[[ RECORDS FOR THIS TASK open ]]

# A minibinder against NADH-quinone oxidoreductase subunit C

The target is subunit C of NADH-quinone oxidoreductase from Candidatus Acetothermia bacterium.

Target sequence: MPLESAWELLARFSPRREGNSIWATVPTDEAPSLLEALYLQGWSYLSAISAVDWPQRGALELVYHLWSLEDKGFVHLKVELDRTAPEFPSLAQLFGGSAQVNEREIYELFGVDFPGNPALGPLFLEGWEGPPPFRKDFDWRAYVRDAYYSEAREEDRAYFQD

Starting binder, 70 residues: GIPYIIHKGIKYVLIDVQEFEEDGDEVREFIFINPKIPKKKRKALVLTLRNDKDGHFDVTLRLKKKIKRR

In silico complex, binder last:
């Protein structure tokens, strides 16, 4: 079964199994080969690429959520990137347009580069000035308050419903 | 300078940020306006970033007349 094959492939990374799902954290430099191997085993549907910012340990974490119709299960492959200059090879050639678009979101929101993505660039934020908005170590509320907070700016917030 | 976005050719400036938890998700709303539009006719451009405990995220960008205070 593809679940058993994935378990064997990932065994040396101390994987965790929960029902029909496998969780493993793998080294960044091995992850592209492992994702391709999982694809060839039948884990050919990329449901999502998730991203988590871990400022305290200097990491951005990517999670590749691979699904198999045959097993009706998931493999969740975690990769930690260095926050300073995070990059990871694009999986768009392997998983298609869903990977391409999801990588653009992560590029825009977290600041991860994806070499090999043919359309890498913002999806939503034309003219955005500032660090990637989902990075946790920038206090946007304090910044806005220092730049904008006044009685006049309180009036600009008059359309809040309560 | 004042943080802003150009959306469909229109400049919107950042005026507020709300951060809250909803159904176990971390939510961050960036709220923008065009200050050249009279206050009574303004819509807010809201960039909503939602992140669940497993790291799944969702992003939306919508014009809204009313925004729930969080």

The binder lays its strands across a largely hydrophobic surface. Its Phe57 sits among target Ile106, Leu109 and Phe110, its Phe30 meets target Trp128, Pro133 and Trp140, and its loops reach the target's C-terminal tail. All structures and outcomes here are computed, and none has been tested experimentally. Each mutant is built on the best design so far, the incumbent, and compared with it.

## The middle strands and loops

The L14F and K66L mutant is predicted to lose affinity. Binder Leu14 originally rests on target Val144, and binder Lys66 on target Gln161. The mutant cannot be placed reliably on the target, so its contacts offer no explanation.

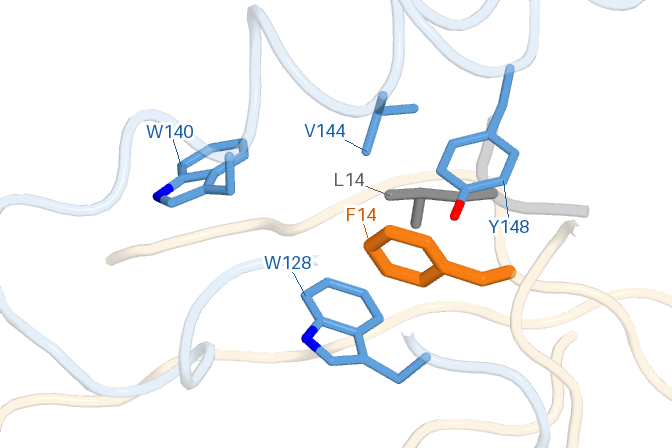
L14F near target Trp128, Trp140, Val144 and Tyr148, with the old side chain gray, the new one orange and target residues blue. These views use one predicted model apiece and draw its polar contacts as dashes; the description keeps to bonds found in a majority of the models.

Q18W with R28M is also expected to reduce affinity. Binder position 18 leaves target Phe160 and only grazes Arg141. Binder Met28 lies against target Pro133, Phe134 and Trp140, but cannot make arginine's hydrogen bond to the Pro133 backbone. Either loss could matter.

[[ RECORDS FOR THIS TASK closed ]]
[[ RECORDS FOR THIS TASK open ]]

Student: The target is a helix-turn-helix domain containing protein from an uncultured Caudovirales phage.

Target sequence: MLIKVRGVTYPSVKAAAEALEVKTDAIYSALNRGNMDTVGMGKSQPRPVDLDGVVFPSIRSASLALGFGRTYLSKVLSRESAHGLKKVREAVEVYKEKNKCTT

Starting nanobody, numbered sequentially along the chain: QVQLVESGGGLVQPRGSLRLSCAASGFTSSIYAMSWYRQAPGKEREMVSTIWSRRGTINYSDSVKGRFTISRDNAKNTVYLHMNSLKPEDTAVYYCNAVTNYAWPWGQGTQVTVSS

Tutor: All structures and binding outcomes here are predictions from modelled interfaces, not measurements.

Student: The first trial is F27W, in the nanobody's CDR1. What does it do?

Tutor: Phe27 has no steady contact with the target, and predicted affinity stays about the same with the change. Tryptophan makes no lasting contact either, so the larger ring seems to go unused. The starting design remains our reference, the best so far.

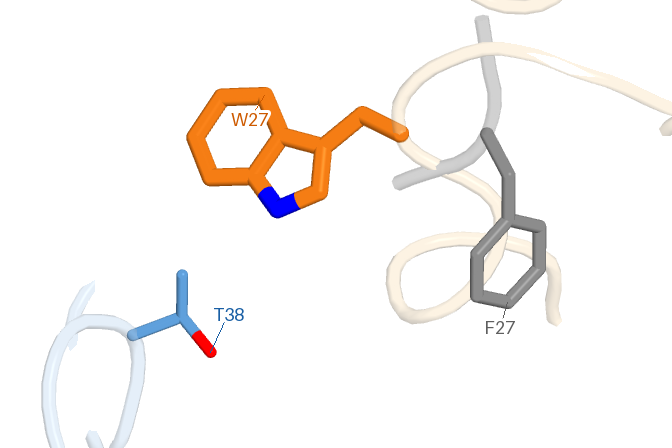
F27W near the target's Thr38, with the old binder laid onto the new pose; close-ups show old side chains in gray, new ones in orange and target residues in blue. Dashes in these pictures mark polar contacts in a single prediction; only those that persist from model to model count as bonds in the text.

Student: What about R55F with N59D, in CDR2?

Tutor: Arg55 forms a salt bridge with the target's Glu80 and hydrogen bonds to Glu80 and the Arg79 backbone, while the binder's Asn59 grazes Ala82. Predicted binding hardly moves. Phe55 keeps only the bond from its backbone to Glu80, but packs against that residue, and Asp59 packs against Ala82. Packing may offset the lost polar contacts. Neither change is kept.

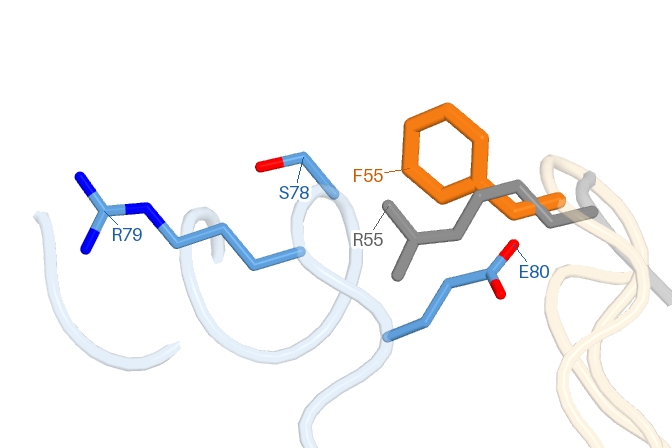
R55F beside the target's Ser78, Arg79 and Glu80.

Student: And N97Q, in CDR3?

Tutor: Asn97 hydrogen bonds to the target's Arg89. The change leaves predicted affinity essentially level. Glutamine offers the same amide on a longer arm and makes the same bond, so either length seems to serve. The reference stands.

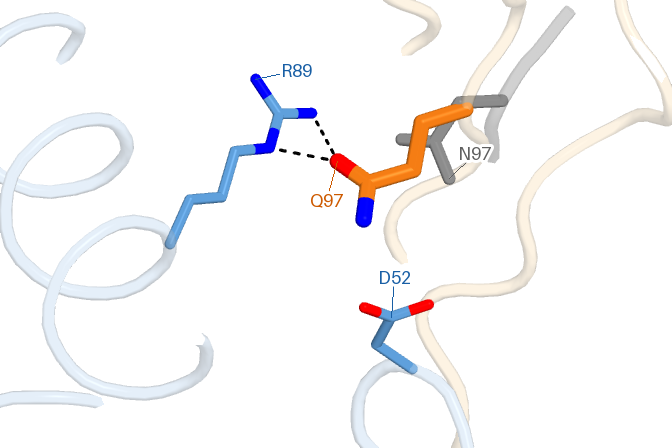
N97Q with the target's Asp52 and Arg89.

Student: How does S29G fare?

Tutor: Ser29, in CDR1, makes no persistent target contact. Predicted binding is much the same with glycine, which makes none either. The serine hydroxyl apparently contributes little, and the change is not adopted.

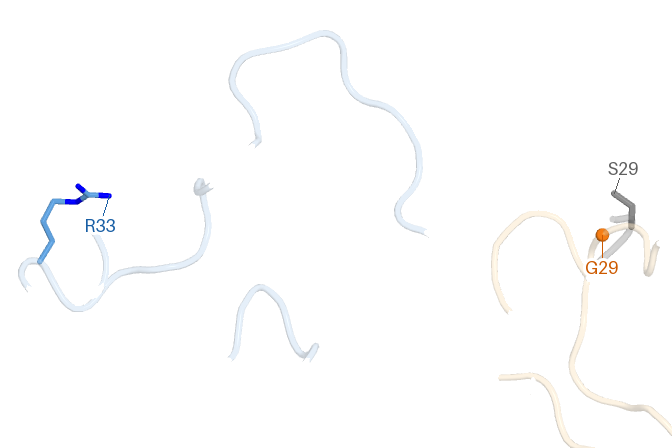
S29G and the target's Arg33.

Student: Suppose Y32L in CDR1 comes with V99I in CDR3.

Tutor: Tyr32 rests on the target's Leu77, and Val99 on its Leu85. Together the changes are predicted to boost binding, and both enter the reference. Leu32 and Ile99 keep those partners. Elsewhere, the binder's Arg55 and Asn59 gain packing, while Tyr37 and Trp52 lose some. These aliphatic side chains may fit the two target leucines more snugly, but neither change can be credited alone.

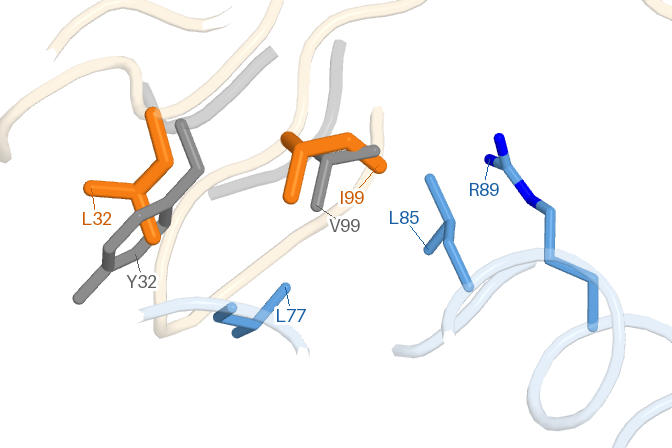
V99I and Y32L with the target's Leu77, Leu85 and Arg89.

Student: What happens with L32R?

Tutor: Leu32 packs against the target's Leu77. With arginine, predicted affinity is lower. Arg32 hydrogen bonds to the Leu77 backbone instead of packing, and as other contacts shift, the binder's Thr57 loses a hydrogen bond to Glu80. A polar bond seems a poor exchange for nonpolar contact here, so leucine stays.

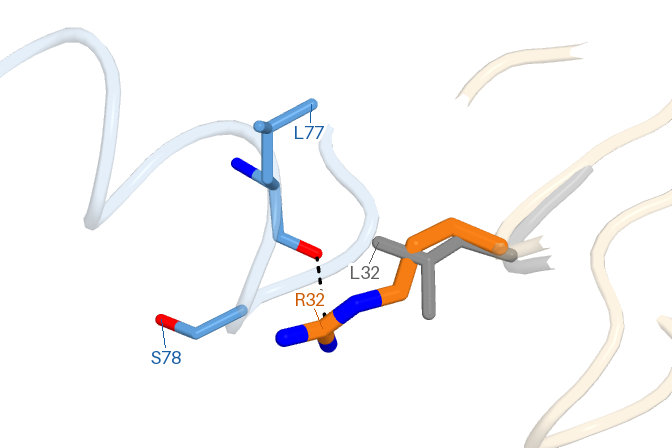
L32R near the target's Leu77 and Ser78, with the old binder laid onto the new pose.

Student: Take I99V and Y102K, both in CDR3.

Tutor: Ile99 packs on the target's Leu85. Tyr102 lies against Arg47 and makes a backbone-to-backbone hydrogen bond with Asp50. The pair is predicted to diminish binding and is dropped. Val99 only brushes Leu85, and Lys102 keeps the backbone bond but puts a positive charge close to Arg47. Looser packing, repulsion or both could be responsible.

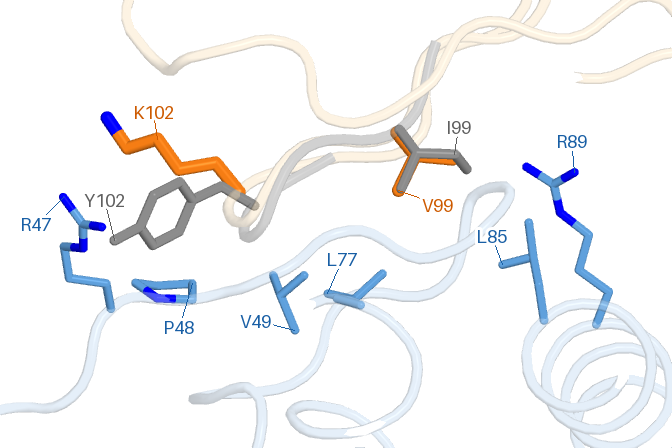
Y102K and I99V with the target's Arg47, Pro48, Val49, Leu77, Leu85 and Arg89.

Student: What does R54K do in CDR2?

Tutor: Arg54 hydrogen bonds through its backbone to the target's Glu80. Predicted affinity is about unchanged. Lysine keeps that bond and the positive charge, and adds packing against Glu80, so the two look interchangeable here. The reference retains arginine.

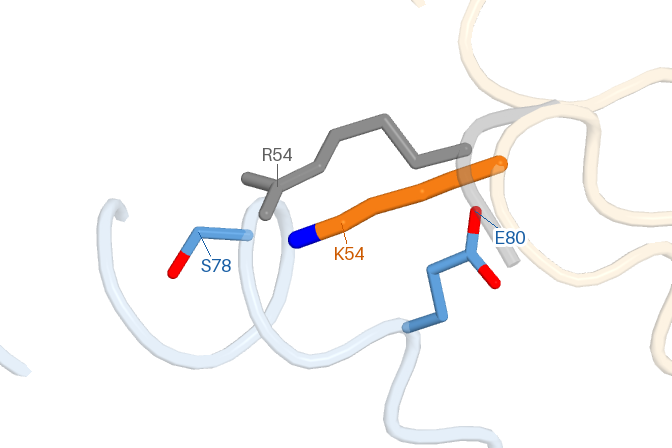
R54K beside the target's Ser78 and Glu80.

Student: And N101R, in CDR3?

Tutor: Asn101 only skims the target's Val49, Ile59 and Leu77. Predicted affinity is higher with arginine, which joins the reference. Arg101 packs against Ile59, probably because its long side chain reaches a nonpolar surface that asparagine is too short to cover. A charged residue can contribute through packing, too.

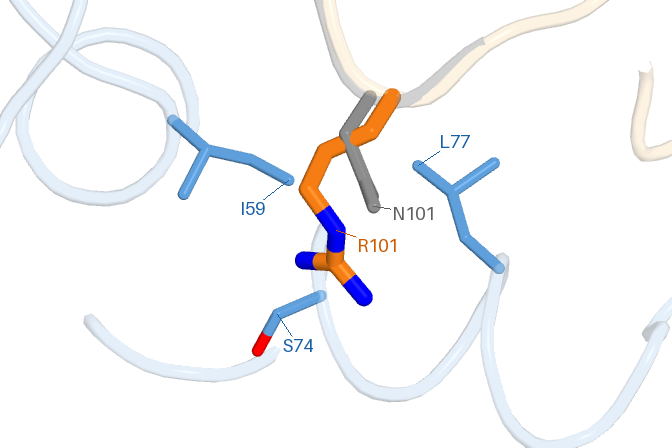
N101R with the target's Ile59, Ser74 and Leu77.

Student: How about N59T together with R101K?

[[ RECORDS FOR THIS TASK closed ]]

*TASK INSTRUCTIONS*.
The lines above starting at the one that holds "Student: What does R54K do in CDR2?" and ending at the one that holds "Student: How about N59T together with R101K?" are to be written out exactly, ends included, and no pictures are to be copied.

*ANSWER TO THE PROBLEM*.
Student: What does R54K do in CDR2?

Tutor: Arg54 hydrogen bonds through its backbone to the target's Glu80. Predicted affinity is about unchanged. Lysine keeps that bond and the positive charge, and adds packing against Glu80, so the two look interchangeable here. The reference retains arginine.

R54K beside the target's Ser78 and Glu80.

Student: And N101R, in CDR3?

Tutor: Asn101 only skims the target's Val49, Ile59 and Leu77. Predicted affinity is higher with arginine, which joins the reference. Arg101 packs against Ile59, probably because its long side chain reaches a nonpolar surface that asparagine is too short to cover. A charged residue can contribute through packing, too.

N101R with the target's Ile59, Ser74 and Leu77.

Student: How about N59T together with R101K?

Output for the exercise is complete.